What Sayreville Teaches Us About High-School Locker Rooms

Josh Dawsey & Sharon Terlep:

Inside the Sayreville War Memorial High School locker room where prosecutors say younger football players were sexually abused as part of hazing rituals, older students ran the show. Adults rarely visited, according to former and current players.

At high schools across the country, adult-free locker rooms aren’t uncommon. And Sayreville’s is far from the first to become an alleged crime scene. From Vermont and California to New York and Indiana, largely unsupervised athletes have allegedly engaged in incidents of locker-room impropriety serious enough to result in criminal charges.

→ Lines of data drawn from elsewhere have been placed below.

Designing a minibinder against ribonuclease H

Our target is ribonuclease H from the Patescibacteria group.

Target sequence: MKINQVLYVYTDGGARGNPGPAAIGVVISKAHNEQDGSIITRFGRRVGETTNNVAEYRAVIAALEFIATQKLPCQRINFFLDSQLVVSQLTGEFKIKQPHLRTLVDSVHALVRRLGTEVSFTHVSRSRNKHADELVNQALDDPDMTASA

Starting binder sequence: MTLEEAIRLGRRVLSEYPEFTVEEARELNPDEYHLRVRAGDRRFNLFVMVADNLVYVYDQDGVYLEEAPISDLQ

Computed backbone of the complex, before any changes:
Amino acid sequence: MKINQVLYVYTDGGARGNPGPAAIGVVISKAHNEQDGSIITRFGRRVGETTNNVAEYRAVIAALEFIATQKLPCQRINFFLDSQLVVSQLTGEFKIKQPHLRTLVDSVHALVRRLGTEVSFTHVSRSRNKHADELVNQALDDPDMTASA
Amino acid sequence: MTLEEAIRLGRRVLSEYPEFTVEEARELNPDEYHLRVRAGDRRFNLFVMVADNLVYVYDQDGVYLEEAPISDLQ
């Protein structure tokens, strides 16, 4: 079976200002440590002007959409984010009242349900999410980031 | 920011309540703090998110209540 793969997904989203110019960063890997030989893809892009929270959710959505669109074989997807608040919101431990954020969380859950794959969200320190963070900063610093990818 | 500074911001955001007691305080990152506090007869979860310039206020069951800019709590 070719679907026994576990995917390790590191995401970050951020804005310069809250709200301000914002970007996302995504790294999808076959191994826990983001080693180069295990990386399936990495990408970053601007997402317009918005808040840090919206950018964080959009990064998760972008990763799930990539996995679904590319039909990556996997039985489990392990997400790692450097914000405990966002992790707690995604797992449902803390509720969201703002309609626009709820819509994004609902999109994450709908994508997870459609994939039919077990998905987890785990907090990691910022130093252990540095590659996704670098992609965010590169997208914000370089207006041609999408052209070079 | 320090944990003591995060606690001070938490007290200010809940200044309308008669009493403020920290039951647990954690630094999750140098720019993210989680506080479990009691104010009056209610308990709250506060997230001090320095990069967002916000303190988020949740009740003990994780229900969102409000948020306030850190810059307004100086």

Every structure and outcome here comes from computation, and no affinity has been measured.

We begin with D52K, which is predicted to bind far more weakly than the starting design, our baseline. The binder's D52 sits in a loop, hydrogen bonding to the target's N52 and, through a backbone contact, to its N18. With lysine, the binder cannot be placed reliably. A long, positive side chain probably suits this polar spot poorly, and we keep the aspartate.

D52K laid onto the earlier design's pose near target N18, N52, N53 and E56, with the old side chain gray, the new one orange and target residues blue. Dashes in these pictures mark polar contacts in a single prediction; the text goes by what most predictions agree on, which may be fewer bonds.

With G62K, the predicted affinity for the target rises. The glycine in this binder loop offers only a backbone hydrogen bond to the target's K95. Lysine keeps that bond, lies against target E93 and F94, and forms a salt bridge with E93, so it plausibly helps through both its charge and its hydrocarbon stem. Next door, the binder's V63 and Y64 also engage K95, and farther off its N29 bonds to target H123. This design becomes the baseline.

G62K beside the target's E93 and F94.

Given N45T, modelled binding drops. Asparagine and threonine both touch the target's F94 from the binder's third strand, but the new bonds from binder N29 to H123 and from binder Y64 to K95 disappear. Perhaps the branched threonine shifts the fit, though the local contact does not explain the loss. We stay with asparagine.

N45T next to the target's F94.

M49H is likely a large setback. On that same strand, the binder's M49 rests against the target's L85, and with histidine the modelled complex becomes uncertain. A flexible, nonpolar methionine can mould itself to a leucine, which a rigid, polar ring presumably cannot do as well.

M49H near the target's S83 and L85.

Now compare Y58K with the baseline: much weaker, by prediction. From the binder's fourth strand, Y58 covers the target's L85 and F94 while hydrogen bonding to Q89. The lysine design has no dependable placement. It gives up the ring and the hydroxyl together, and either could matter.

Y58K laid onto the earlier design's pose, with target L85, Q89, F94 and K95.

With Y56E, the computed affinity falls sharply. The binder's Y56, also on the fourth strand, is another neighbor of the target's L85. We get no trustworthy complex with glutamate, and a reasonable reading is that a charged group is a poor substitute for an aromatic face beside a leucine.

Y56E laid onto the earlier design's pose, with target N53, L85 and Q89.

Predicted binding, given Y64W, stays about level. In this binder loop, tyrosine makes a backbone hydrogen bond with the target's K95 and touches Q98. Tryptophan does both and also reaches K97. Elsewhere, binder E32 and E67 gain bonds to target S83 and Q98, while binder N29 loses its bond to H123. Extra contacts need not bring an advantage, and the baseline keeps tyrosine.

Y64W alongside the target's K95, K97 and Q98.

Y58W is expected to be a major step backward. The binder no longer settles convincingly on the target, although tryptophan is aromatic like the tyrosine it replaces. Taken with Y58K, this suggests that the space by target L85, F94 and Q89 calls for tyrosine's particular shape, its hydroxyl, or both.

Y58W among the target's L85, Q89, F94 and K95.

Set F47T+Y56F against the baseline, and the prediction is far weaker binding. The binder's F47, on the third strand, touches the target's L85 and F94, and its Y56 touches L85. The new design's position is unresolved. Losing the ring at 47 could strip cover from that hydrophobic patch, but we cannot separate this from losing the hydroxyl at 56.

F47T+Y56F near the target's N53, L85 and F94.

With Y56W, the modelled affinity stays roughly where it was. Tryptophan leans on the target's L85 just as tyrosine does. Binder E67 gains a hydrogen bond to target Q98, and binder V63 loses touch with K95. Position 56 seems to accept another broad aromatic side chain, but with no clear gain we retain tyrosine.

But the solution isn’t as simple as it may sound. In many cases, lack of adult supervision reflects administrative fear that grown-ups in the locker room could prey on children or face accusations to that effect, say some coaches and experts. Stationing adults in kids’ locker rooms “could bring a different set of issues or accusations,” said Chris Sampson, superintendent of an Indianapolis-area district embroiled in its own locker-room-related scandal.

In the wake of cases such as Sayreville, where seven older students face juvenile criminal charges of assaulting younger students, some victims, experts and school administrators are calling for rules requiring stricter supervision. The locker room is where students are most vulnerable, they say, making it the last place that supervisors ought to ignore.